_Problem requirements_: The reply to the records below should contain exactly the lines from the line with "E2L with the" through the line with "Q: Characterise the binding outcome of E2P.", and nothing besides.

_Listed records_:
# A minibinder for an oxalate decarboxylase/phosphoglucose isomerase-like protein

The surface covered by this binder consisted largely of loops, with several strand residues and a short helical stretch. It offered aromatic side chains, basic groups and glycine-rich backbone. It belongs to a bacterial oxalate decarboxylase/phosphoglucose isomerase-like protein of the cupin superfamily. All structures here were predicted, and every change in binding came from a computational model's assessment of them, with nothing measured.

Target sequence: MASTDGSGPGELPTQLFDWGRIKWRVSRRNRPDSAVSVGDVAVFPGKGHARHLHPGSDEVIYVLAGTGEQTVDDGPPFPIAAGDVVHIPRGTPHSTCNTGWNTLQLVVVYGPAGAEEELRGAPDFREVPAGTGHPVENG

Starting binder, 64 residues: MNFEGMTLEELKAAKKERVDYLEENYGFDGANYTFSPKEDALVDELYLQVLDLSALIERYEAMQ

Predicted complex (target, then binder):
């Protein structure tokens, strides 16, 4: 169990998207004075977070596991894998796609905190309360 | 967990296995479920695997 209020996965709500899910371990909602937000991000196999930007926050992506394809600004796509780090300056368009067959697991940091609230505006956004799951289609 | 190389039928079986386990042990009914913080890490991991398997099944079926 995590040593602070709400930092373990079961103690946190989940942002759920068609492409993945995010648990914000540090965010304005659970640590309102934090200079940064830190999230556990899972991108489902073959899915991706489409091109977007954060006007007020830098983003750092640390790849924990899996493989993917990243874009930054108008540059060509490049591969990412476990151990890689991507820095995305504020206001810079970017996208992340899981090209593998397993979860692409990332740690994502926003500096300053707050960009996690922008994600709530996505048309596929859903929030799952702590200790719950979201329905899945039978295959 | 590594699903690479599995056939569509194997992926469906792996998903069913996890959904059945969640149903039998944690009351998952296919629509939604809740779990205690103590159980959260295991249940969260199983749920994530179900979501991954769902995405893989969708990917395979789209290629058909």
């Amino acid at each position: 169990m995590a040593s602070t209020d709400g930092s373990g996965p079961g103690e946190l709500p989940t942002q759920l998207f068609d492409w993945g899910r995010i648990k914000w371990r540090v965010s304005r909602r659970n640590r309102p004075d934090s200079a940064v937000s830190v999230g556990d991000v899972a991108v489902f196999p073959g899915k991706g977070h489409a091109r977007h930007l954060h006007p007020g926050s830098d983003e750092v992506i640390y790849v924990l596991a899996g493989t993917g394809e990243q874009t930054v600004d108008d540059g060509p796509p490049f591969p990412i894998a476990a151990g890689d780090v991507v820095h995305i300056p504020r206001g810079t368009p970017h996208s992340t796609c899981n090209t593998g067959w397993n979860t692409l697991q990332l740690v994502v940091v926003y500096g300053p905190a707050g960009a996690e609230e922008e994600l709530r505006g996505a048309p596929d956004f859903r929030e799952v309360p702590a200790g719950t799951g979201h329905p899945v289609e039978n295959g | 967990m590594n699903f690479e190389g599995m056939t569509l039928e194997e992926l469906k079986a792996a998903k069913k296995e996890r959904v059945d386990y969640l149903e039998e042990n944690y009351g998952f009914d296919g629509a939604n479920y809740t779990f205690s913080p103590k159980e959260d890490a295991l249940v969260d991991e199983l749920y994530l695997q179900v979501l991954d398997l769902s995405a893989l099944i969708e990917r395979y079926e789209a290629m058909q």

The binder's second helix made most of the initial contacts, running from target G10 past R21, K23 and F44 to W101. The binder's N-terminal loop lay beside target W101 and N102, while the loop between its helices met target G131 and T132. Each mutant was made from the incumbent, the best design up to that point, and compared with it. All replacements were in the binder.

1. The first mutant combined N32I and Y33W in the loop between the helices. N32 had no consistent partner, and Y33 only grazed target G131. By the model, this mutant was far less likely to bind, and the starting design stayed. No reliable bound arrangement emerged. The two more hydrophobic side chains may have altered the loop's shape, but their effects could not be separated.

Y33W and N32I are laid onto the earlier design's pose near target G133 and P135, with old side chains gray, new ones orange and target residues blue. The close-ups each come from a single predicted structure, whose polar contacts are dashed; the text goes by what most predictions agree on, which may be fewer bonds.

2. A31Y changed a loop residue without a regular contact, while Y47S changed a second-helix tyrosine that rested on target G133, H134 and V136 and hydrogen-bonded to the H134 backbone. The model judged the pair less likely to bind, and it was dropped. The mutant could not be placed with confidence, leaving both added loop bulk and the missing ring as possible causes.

---

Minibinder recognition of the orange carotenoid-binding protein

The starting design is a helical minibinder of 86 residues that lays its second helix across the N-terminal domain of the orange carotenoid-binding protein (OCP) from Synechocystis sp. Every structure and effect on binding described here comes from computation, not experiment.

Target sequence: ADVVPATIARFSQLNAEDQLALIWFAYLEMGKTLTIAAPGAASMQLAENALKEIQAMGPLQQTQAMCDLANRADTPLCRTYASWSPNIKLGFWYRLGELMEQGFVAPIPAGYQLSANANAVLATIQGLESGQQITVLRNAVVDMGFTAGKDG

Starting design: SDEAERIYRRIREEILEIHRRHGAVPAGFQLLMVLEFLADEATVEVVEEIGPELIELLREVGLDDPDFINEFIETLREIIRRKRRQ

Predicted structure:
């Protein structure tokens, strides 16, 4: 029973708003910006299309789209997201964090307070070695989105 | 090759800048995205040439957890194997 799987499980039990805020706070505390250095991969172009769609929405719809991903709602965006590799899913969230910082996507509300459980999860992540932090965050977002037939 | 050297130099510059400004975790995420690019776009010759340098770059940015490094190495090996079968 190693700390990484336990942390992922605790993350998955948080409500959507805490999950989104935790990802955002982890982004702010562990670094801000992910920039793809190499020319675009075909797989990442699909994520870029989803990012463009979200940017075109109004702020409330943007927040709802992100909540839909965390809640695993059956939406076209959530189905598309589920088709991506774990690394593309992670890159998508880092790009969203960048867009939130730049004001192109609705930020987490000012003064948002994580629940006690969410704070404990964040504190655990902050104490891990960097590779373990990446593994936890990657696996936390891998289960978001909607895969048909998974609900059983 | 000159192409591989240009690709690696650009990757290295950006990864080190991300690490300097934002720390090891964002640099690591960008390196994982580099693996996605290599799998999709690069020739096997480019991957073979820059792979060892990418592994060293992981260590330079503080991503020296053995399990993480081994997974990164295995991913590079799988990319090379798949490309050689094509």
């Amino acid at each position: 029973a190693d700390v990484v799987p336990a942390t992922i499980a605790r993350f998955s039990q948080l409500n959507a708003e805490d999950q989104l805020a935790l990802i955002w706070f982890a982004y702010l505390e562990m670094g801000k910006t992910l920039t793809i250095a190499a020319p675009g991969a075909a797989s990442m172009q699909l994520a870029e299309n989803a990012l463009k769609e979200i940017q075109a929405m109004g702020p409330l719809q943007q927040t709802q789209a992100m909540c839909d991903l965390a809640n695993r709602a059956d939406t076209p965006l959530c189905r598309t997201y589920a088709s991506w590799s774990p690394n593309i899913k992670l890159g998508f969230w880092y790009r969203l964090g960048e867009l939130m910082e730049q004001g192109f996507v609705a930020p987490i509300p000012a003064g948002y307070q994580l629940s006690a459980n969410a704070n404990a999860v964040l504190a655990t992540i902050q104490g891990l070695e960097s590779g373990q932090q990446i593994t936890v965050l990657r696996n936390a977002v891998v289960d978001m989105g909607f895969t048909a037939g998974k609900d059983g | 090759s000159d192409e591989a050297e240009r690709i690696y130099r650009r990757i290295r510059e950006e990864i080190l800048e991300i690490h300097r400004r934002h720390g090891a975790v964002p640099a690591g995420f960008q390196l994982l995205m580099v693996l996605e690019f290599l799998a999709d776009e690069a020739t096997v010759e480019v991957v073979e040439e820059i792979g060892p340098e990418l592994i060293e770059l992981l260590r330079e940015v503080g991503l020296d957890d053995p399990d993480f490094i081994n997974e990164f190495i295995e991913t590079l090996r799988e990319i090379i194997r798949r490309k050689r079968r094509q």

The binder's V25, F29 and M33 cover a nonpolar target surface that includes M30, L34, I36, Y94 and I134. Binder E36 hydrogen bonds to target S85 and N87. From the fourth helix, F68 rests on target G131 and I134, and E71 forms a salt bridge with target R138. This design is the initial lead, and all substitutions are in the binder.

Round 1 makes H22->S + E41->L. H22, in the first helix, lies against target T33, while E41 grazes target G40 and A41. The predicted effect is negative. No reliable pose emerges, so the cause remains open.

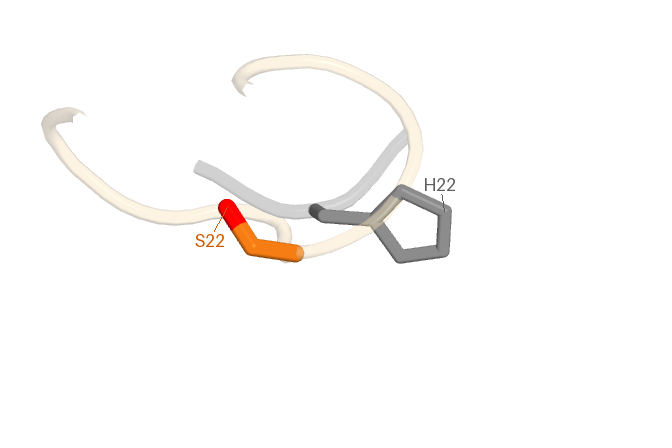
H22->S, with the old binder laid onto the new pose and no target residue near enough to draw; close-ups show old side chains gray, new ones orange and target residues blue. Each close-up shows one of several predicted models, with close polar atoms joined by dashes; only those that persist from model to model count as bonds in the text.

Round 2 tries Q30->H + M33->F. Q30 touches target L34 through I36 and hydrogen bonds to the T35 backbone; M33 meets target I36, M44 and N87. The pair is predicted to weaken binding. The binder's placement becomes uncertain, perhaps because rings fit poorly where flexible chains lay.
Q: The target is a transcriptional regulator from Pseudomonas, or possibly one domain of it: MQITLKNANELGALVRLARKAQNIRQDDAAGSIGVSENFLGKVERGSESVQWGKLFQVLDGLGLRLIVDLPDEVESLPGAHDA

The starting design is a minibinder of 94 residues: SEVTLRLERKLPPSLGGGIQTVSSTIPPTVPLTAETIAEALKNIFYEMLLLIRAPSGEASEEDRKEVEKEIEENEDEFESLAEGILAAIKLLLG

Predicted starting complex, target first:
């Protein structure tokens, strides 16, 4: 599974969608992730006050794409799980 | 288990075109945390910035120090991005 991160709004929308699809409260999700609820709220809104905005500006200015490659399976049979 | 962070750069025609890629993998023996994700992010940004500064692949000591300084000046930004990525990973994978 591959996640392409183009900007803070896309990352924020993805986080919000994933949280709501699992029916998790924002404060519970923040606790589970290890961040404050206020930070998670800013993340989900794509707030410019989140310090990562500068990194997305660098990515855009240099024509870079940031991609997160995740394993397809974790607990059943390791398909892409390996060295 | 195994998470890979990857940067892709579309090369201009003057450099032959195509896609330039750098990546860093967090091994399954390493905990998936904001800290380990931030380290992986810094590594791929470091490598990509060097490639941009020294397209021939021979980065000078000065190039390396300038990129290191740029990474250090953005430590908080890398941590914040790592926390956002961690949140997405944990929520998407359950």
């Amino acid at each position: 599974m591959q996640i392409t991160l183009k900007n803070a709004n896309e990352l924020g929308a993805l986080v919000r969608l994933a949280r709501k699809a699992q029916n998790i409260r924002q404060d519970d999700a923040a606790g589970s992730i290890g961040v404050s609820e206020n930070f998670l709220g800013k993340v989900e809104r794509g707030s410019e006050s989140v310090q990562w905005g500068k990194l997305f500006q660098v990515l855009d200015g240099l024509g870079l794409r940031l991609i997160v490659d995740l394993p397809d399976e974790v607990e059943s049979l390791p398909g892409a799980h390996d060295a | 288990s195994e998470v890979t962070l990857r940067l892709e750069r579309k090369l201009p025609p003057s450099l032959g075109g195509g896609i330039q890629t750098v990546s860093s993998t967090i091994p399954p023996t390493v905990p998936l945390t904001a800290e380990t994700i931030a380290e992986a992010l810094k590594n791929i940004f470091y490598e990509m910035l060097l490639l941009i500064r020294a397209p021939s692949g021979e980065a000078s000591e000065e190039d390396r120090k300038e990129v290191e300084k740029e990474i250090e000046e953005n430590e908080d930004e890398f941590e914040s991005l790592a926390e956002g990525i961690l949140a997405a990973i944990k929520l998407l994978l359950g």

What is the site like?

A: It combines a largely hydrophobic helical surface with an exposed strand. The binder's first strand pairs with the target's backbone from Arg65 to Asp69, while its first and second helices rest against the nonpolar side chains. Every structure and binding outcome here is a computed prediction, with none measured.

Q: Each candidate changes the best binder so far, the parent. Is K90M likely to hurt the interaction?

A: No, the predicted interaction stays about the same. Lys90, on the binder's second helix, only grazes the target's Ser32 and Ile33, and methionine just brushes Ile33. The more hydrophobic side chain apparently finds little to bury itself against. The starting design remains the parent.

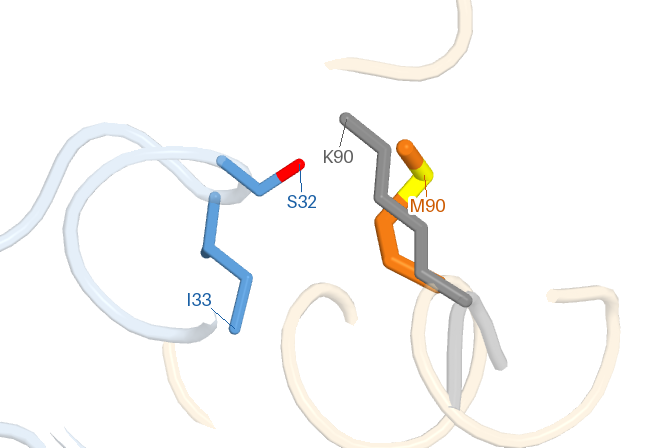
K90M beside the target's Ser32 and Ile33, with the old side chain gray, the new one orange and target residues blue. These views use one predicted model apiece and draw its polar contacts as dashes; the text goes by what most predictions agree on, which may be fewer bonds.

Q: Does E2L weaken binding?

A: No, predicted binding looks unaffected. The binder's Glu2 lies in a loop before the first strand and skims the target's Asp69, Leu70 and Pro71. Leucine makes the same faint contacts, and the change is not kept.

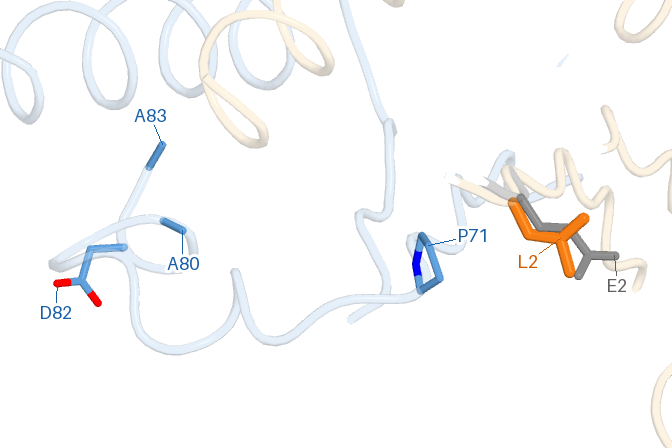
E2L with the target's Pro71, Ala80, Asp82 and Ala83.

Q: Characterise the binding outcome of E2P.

_The completed task_:
E2L with the target's Pro71, Ala80, Asp82 and Ala83.

Q: Characterise the binding outcome of E2P.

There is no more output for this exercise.